In summary, you have a chance to be considered for a 12 hour hardship license by the Board of Appeal, but there is risk that the Board will refuse to hear your appeal. There is also a risk that the Board will hear your case and refuse to grant you a hardship license, perhaps for the same reason that your lawyer believes that the District Court Judge will deny you. The Board is likely to afford the Judge’s decision some deference, because he is the one who presided over your trial and heard the evidence in a judicial forum.

No Hardship License While OUI Case is Pending

Question:

I have a pending case in New Bedford Third District Court for OUI Liquor, or over 0.08%. I refused the breathalyzer and completed half of a field sobriety test before I had terminated it. I was subsequently arrested and released on a personal the following day.

What can I do to get a hardship license? I am enrolled at Bristol Comm. College and have class four times a week, have a court case to attend to, and need to look for work. The date of the incident was 10/17/2013 and I am aware that I am past the 15-day deadline.

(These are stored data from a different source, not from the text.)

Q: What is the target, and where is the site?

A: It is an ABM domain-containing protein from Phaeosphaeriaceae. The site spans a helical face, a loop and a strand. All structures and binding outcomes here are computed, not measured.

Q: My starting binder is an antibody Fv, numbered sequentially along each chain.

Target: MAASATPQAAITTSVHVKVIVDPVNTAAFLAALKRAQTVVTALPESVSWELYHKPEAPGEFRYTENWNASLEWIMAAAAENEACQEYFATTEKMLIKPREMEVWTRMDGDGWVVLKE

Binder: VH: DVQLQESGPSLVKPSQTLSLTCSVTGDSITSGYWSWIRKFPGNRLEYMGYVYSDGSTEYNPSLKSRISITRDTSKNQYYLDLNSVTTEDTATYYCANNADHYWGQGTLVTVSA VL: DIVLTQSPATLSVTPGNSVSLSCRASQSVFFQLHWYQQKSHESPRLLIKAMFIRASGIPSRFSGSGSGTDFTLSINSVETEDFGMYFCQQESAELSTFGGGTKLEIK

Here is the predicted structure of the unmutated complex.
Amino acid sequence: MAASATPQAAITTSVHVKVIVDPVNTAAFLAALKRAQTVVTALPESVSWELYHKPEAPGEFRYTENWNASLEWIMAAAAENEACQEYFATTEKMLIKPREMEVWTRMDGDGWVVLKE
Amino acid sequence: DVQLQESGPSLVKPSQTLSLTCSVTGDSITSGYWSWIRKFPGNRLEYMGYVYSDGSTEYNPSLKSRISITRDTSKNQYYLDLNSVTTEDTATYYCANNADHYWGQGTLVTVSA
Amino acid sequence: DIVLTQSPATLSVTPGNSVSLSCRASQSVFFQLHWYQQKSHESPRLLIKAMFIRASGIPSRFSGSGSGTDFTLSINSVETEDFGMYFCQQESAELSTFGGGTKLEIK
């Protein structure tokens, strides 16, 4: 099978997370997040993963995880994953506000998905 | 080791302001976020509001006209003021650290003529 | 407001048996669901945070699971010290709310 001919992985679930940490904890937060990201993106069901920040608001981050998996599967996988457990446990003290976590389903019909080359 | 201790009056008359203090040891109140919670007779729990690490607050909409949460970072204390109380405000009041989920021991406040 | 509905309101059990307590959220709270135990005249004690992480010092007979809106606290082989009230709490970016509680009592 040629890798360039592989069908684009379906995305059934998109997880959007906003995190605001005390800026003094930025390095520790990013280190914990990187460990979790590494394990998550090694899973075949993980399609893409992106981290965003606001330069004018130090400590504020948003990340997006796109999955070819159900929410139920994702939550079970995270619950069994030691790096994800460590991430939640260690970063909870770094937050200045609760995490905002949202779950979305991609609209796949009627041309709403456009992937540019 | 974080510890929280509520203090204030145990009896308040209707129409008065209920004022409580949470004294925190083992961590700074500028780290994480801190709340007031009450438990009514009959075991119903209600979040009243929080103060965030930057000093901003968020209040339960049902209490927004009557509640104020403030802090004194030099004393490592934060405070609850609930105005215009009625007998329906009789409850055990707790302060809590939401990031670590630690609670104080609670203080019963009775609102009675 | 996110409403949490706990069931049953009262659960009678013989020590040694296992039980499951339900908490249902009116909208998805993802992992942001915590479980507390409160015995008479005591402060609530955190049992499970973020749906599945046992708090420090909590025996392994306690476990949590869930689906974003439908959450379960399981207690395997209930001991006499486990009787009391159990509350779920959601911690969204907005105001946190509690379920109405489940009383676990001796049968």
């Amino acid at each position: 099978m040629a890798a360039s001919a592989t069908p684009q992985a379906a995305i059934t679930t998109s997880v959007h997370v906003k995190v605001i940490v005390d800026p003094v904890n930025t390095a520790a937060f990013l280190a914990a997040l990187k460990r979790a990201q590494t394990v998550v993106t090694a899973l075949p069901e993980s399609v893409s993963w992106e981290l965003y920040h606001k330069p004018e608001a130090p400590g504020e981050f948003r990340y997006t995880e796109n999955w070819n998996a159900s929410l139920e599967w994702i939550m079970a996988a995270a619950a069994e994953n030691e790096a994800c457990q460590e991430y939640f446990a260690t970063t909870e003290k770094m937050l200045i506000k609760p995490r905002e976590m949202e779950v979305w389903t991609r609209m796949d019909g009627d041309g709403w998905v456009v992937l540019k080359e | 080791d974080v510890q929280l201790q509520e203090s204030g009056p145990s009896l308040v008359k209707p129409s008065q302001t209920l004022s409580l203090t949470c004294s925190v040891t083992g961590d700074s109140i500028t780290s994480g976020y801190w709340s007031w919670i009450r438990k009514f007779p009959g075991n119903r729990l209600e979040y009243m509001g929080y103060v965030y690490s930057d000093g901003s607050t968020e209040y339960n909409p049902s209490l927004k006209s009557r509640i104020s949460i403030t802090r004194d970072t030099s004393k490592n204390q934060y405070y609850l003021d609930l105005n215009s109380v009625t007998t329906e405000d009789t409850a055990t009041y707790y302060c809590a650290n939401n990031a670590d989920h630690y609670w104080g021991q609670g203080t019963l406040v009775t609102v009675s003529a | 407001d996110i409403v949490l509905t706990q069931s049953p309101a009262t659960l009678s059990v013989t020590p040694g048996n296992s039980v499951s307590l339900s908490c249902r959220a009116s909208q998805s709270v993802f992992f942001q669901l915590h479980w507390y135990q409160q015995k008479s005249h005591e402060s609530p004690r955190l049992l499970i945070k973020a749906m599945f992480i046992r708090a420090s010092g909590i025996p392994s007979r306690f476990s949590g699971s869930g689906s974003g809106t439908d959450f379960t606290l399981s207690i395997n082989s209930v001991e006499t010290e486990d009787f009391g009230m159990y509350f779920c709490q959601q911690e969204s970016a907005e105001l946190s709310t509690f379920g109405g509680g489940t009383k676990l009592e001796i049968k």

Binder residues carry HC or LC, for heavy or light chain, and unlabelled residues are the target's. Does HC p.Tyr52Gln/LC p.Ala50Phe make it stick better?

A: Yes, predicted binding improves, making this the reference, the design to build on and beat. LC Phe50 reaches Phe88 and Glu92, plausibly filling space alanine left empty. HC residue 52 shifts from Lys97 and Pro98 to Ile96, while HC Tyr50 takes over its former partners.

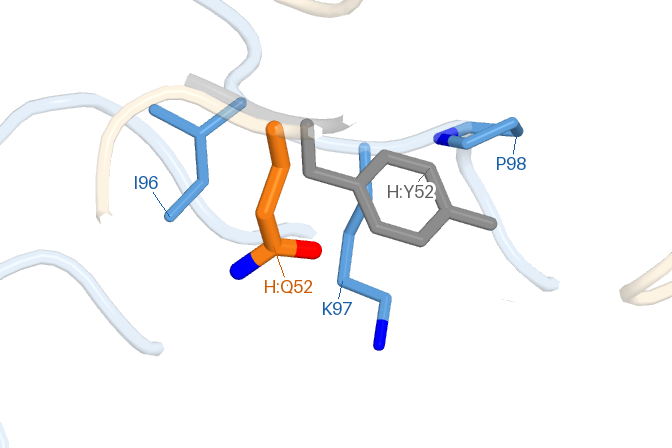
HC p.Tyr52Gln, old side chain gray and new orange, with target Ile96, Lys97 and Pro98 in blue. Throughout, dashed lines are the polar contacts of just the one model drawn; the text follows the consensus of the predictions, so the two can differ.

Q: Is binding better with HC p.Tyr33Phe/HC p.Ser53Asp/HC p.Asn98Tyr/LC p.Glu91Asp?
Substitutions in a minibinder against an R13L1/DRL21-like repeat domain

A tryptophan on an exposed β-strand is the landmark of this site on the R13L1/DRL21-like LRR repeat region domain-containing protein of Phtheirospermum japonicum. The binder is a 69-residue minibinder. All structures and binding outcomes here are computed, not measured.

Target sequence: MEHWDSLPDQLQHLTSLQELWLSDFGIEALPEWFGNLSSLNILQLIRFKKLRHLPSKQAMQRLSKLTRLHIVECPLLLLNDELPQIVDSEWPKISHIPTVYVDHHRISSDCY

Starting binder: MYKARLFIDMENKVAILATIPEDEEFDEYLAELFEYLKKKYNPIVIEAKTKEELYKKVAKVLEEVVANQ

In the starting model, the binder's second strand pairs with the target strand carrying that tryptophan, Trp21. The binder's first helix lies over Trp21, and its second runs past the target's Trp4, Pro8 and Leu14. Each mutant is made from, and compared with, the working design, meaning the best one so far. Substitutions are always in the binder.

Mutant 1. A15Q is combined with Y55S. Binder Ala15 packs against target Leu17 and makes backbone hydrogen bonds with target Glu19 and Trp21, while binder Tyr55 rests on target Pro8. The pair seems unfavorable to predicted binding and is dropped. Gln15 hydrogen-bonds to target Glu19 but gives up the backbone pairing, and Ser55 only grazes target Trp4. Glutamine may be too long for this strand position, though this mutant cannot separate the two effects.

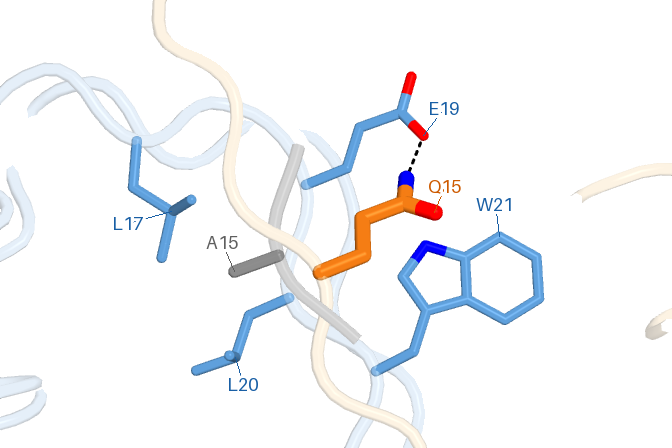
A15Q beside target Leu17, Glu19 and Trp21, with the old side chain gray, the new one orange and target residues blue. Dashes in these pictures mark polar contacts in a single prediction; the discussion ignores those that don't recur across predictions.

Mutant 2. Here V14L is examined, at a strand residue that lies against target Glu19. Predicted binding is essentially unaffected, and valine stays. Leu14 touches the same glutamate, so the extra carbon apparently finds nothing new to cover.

An RMV representative told me over the telephone that I cannot do anything until the case is resolved. This will take months, as I plan to fight it and hopefully win.

Answer:

Assuming that this is a first offense, and you are 21 years of age or older, you will have a 180 day chemical test refusal suspension for refusing the breathalyzer. This will be followed with an OUI suspension if you are convicted or plead out. The Registry of Motor Vehicles Representative was right. You cannot be considered for any type of a hardship license until your operating under the influence (OUI) case is resolved in court pursuant to G.L. c. 90 § 24D and you have proof of enrollment in the 24D 1st offender alcohol program. While your case is pending, your license will remain suspended. If it takes longer than 180 days for your case to be heard, you can get your license reinstated after the 180 day chemical test refusal expires. If you’re convicted of OUI or are assigned to an alcohol program, you will have a new OUI suspension.

In Massachusetts, you cannot get a hardship license while a chemical test refusal suspension is running unless your case is resolved pursuant to G.L. c. 90 § 24D.

If you are found not guilty or the OUI charge is dismissed, you can have a hearing in the New Bedford District Court regarding the full reinstatement of your driver’s license.